The ABA article also mentions that a North Carolina State Bar ethics subcommittee has indicated that it believes the pay arrangements on deal sites might violate prohibitions on fee-splitting with non-lawyers.
Redler likened his use of Groupon to a discount or coupon in the Yellow Pages. He ensured that the coupon’s fine print called it a credit toward attorney fees, in case the client needed more sophisticated estate planning beyond a simple will, in part to diminish the potential concern over sharing a flat fee with a non-lawyer.
The North Carolina Bar’s ethics opinion hasn’t been released yet, but legal ethics attorneys have already been buzzing about it, said Tim Pierce, Ethics Counsel for the State Bar of Wisconsin.
“I can see where some people see this as a fee-sharing problem,” he said. “Groupon takes a piece of the selling price of the coupon, which is essentially legal fees. That’s not a whole lot different than someone gathering up a herd of customers, sending them your way and then demanding a cut of the fees – which are exactly what the rules on fee-splitting and paying for referrals are designed to prevent.”
By the way, in Wisconsin, he’s referring to SCR 20:5.4, Professional Independence of a Lawyer, and SCR 20:7.2, Advertising.
“On the other hand, there is an element of choice here,” Pierce said. “No one’s really being directed or steered to the website. People are free to take it or leave it, making it more like an advertising experience.”
He said the Office of Lawyer Regulation typically “doesn’t patrol new, innovative advertising forms.” Rather, it would likely take an aggrieved person raising concern for the agency to take action against someone; perhaps another lawyer who alleges you’ve violated the rules and improperly taken clients away from him or her.
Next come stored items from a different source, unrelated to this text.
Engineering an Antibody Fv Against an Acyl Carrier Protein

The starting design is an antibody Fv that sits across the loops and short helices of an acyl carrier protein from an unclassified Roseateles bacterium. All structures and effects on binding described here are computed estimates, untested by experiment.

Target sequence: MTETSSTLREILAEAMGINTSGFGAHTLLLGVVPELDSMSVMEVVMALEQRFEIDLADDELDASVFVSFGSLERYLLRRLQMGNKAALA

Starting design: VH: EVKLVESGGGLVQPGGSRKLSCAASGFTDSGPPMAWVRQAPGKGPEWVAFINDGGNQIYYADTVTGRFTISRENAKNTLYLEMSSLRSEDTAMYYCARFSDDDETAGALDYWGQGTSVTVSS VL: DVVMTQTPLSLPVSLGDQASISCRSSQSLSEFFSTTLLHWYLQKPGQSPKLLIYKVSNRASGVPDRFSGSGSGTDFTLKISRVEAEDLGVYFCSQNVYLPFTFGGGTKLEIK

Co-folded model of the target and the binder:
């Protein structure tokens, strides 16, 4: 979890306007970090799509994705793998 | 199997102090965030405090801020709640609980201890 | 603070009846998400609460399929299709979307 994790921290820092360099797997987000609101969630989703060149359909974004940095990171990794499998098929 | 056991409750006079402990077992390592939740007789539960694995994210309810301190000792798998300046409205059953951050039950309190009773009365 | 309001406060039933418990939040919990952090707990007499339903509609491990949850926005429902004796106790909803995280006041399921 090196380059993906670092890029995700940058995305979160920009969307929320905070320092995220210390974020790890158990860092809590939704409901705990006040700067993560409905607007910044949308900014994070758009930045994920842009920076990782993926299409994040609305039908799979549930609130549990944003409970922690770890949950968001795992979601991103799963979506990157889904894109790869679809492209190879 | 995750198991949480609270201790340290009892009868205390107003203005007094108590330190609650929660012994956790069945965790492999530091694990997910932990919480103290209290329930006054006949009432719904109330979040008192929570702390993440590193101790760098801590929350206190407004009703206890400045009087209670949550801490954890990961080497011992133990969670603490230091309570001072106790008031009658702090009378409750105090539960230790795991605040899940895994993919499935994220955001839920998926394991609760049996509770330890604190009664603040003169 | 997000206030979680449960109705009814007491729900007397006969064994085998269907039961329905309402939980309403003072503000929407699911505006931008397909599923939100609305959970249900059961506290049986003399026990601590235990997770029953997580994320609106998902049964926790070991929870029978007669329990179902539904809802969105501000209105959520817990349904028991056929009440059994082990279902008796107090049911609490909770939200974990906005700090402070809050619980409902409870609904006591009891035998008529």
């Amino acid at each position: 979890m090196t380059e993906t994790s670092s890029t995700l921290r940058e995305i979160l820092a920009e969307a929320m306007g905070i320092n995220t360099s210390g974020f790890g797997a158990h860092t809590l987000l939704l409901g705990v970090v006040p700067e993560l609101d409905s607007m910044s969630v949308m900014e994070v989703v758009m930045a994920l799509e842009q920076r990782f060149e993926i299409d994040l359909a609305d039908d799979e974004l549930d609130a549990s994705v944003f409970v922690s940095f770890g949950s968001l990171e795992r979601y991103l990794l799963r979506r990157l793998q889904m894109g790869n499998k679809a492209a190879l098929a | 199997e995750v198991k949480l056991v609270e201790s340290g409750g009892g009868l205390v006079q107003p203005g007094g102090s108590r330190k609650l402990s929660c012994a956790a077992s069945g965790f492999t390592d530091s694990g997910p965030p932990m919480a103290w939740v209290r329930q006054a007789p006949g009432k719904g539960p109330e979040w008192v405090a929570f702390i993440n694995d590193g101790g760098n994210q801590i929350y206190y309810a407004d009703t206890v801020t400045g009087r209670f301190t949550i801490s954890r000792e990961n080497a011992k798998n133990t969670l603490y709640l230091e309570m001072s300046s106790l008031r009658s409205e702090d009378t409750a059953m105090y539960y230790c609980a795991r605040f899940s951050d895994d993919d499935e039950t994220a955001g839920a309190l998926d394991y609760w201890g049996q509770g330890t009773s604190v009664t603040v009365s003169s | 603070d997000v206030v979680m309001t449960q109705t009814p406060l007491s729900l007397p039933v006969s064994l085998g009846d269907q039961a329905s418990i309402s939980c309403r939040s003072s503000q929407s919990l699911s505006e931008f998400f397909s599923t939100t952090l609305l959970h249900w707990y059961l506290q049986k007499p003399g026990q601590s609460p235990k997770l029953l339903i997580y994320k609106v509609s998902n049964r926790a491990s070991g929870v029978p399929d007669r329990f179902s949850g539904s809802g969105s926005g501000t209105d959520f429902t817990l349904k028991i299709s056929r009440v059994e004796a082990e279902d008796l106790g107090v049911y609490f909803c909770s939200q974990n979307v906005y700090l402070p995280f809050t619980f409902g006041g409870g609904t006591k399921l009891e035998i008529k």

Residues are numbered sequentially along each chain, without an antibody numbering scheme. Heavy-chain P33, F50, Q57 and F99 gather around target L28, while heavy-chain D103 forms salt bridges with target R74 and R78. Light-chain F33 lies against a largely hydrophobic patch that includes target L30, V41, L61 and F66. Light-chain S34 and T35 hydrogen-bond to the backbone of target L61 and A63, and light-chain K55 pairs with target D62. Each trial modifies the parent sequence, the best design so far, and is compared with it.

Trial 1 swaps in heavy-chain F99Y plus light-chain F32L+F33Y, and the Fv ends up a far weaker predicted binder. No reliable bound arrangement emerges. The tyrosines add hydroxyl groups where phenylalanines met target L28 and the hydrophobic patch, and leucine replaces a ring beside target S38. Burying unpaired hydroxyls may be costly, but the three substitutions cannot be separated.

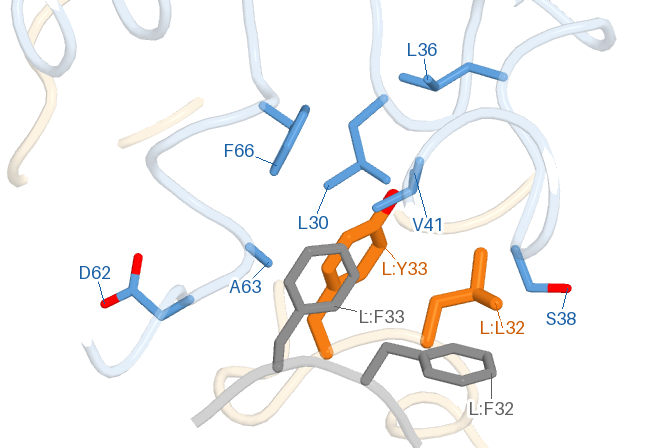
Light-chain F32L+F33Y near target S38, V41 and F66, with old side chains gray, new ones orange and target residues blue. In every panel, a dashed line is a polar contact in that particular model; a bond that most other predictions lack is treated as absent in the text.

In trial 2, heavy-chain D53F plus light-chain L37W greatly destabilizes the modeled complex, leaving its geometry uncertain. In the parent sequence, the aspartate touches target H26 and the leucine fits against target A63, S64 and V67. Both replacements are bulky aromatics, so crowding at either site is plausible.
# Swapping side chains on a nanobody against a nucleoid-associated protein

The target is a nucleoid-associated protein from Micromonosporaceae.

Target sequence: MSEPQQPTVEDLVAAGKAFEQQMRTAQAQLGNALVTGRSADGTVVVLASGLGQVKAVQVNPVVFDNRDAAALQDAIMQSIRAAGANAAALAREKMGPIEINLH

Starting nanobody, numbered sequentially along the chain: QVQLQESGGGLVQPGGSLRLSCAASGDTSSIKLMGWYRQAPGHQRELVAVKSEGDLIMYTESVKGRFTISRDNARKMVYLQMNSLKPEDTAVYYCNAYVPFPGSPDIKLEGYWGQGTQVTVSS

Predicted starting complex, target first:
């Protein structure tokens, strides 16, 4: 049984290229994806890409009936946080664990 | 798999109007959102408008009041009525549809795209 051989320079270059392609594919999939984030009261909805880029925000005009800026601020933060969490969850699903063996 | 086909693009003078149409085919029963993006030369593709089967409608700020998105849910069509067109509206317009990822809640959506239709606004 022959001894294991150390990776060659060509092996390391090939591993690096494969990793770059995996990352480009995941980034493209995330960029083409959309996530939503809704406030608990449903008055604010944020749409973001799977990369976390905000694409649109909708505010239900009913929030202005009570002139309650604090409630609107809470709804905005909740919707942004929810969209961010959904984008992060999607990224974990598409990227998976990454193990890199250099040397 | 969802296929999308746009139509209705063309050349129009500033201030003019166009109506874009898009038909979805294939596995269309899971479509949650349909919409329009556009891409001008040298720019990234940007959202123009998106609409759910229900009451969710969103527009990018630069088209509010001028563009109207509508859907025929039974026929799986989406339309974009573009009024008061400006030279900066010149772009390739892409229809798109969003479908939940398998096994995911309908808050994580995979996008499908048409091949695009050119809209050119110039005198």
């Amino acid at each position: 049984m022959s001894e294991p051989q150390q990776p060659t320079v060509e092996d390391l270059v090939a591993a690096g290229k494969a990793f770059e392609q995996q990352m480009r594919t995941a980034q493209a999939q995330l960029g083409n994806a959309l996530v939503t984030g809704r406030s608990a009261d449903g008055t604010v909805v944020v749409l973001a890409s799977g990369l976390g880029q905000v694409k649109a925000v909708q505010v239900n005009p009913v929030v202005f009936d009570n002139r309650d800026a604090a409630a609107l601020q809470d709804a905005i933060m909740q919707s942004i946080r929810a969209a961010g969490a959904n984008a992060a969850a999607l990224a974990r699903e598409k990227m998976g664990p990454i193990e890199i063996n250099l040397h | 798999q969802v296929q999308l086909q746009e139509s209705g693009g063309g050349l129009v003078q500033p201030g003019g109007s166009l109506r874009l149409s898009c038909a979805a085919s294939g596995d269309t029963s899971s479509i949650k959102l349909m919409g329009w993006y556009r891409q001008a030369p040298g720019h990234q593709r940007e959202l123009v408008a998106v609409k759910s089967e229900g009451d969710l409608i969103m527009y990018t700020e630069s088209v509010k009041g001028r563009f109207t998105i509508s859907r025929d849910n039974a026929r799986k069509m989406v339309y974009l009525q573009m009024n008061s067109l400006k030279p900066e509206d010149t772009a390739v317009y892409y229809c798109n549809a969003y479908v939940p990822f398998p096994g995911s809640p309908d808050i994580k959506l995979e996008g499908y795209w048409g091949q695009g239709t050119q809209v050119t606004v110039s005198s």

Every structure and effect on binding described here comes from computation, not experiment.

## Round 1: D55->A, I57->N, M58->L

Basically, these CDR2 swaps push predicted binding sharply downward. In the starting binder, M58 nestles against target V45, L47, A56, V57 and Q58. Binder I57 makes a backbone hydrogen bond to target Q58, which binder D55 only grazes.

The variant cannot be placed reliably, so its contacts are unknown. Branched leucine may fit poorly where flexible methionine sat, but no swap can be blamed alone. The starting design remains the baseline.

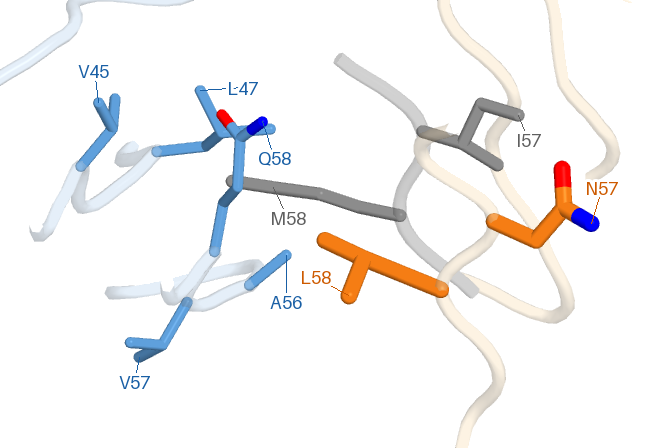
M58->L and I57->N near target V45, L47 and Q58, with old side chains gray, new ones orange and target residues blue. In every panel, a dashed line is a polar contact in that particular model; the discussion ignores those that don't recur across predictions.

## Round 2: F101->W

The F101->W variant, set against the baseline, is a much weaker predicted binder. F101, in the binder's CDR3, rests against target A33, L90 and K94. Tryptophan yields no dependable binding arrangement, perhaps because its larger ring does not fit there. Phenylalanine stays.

Not very likely to happen, but possible.
What’s more likely is, Pierce said, is you’ll get the coupon, and then realize it cannot be redeemed because there’s a conflict of interest. In that instance, you’d have to refund the client for the coupon under SCR 20:1.16, Declining or Terminating Representation. Do you think the deal site’s going to write the refund check? Doubtful.
Also, you simply might not want to represent someone with a coupon, especially after he or she says, “I’ve been to 10 other lawyers and they were all idiots!” That’s the toxic client who’s likely to file an OLR complaint alleging a host of violations, including your use of the deal site.
“Coming from my perspective as someone who talks to lawyers about their ethics problems all day long, I’d say to steer away from it,” Pierce said.